**What to work on:**
Repeat each entry as written and leave the images out of the copy.

═════ Data for this task

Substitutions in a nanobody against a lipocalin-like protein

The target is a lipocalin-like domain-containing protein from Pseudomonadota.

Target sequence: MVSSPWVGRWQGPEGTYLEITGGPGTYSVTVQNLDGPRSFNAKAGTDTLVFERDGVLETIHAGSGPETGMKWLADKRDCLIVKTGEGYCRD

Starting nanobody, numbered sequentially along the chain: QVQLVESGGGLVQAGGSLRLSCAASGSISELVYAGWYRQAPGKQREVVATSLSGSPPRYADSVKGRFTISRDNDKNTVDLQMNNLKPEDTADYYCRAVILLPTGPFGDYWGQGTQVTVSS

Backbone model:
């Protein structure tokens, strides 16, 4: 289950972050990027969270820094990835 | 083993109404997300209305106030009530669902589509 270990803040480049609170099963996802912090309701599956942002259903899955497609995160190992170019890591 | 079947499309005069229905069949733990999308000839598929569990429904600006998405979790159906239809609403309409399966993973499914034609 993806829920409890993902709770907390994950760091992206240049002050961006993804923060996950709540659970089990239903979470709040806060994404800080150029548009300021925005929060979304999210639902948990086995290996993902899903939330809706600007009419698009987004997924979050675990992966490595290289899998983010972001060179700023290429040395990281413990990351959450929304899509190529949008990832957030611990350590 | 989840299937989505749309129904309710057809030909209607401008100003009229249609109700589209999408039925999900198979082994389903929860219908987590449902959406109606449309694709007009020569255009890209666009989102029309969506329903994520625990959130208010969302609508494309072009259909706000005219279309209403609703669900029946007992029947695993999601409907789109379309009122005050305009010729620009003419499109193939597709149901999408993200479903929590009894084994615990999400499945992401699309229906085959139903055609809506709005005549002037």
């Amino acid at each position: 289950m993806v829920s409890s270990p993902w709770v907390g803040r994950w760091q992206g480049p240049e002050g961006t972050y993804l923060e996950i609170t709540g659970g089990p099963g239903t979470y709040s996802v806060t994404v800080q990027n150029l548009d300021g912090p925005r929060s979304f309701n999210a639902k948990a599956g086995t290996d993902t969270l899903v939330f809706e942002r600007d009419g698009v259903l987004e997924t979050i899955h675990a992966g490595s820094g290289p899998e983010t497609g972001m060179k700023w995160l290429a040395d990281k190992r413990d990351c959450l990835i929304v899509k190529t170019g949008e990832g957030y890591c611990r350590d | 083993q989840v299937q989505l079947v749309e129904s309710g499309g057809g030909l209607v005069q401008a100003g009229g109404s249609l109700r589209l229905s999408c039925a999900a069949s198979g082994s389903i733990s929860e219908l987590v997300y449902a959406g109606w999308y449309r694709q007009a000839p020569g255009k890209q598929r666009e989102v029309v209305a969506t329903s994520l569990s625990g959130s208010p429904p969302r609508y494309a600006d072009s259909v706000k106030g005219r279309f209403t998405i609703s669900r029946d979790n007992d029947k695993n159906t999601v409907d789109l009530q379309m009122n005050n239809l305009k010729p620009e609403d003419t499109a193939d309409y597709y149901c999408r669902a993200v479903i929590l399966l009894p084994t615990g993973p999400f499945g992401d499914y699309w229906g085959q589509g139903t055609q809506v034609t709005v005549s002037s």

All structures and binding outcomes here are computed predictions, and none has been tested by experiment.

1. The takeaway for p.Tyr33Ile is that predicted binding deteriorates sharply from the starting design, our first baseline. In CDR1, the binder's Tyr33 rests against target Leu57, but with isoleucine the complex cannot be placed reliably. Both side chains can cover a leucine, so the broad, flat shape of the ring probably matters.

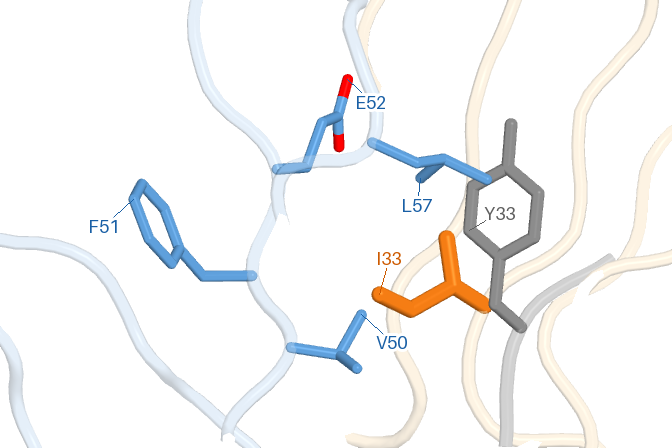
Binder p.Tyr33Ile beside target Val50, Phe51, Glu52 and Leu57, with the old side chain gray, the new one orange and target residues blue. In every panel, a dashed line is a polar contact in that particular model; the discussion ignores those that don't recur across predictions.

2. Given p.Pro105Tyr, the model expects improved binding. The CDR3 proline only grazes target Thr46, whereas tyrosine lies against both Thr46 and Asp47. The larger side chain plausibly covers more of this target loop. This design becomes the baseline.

══════════

**Exercise response:**
Substitutions in a nanobody against a lipocalin-like protein

The target is a lipocalin-like domain-containing protein from Pseudomonadota.

Target sequence: MVSSPWVGRWQGPEGTYLEITGGPGTYSVTVQNLDGPRSFNAKAGTDTLVFERDGVLETIHAGSGPETGMKWLADKRDCLIVKTGEGYCRD

Starting nanobody, numbered sequentially along the chain: QVQLVESGGGLVQAGGSLRLSCAASGSISELVYAGWYRQAPGKQREVVATSLSGSPPRYADSVKGRFTISRDNDKNTVDLQMNNLKPEDTADYYCRAVILLPTGPFGDYWGQGTQVTVSS

Backbone model:
């Protein structure tokens, strides 16, 4: 289950972050990027969270820094990835 | 083993109404997300209305106030009530669902589509 270990803040480049609170099963996802912090309701599956942002259903899955497609995160190992170019890591 | 079947499309005069229905069949733990999308000839598929569990429904600006998405979790159906239809609403309409399966993973499914034609 993806829920409890993902709770907390994950760091992206240049002050961006993804923060996950709540659970089990239903979470709040806060994404800080150029548009300021925005929060979304999210639902948990086995290996993902899903939330809706600007009419698009987004997924979050675990992966490595290289899998983010972001060179700023290429040395990281413990990351959450929304899509190529949008990832957030611990350590 | 989840299937989505749309129904309710057809030909209607401008100003009229249609109700589209999408039925999900198979082994389903929860219908987590449902959406109606449309694709007009020569255009890209666009989102029309969506329903994520625990959130208010969302609508494309072009259909706000005219279309209403609703669900029946007992029947695993999601409907789109379309009122005050305009010729620009003419499109193939597709149901999408993200479903929590009894084994615990999400499945992401699309229906085959139903055609809506709005005549002037």
């Amino acid at each position: 289950m993806v829920s409890s270990p993902w709770v907390g803040r994950w760091q992206g480049p240049e002050g961006t972050y993804l923060e996950i609170t709540g659970g089990p099963g239903t979470y709040s996802v806060t994404v800080q990027n150029l548009d300021g912090p925005r929060s979304f309701n999210a639902k948990a599956g086995t290996d993902t969270l899903v939330f809706e942002r600007d009419g698009v259903l987004e997924t979050i899955h675990a992966g490595s820094g290289p899998e983010t497609g972001m060179k700023w995160l290429a040395d990281k190992r413990d990351c959450l990835i929304v899509k190529t170019g949008e990832g957030y890591c611990r350590d | 083993q989840v299937q989505l079947v749309e129904s309710g499309g057809g030909l209607v005069q401008a100003g009229g109404s249609l109700r589209l229905s999408c039925a999900a069949s198979g082994s389903i733990s929860e219908l987590v997300y449902a959406g109606w999308y449309r694709q007009a000839p020569g255009k890209q598929r666009e989102v029309v209305a969506t329903s994520l569990s625990g959130s208010p429904p969302r609508y494309a600006d072009s259909v706000k106030g005219r279309f209403t998405i609703s669900r029946d979790n007992d029947k695993n159906t999601v409907d789109l009530q379309m009122n005050n239809l305009k010729p620009e609403d003419t499109a193939d309409y597709y149901c999408r669902a993200v479903i929590l399966l009894p084994t615990g993973p999400f499945g992401d499914y699309w229906g085959q589509g139903t055609q809506v034609t709005v005549s002037s």

All structures and binding outcomes here are computed predictions, and none has been tested by experiment.

1. The takeaway for p.Tyr33Ile is that predicted binding deteriorates sharply from the starting design, our first baseline. In CDR1, the binder's Tyr33 rests against target Leu57, but with isoleucine the complex cannot be placed reliably. Both side chains can cover a leucine, so the broad, flat shape of the ring probably matters.

Binder p.Tyr33Ile beside target Val50, Phe51, Glu52 and Leu57, with the old side chain gray, the new one orange and target residues blue. In every panel, a dashed line is a polar contact in that particular model; the discussion ignores those that don't recur across predictions.

2. Given p.Pro105Tyr, the model expects improved binding. The CDR3 proline only grazes target Thr46, whereas tyrosine lies against both Thr46 and Asp47. The larger side chain plausibly covers more of this target loop. This design becomes the baseline.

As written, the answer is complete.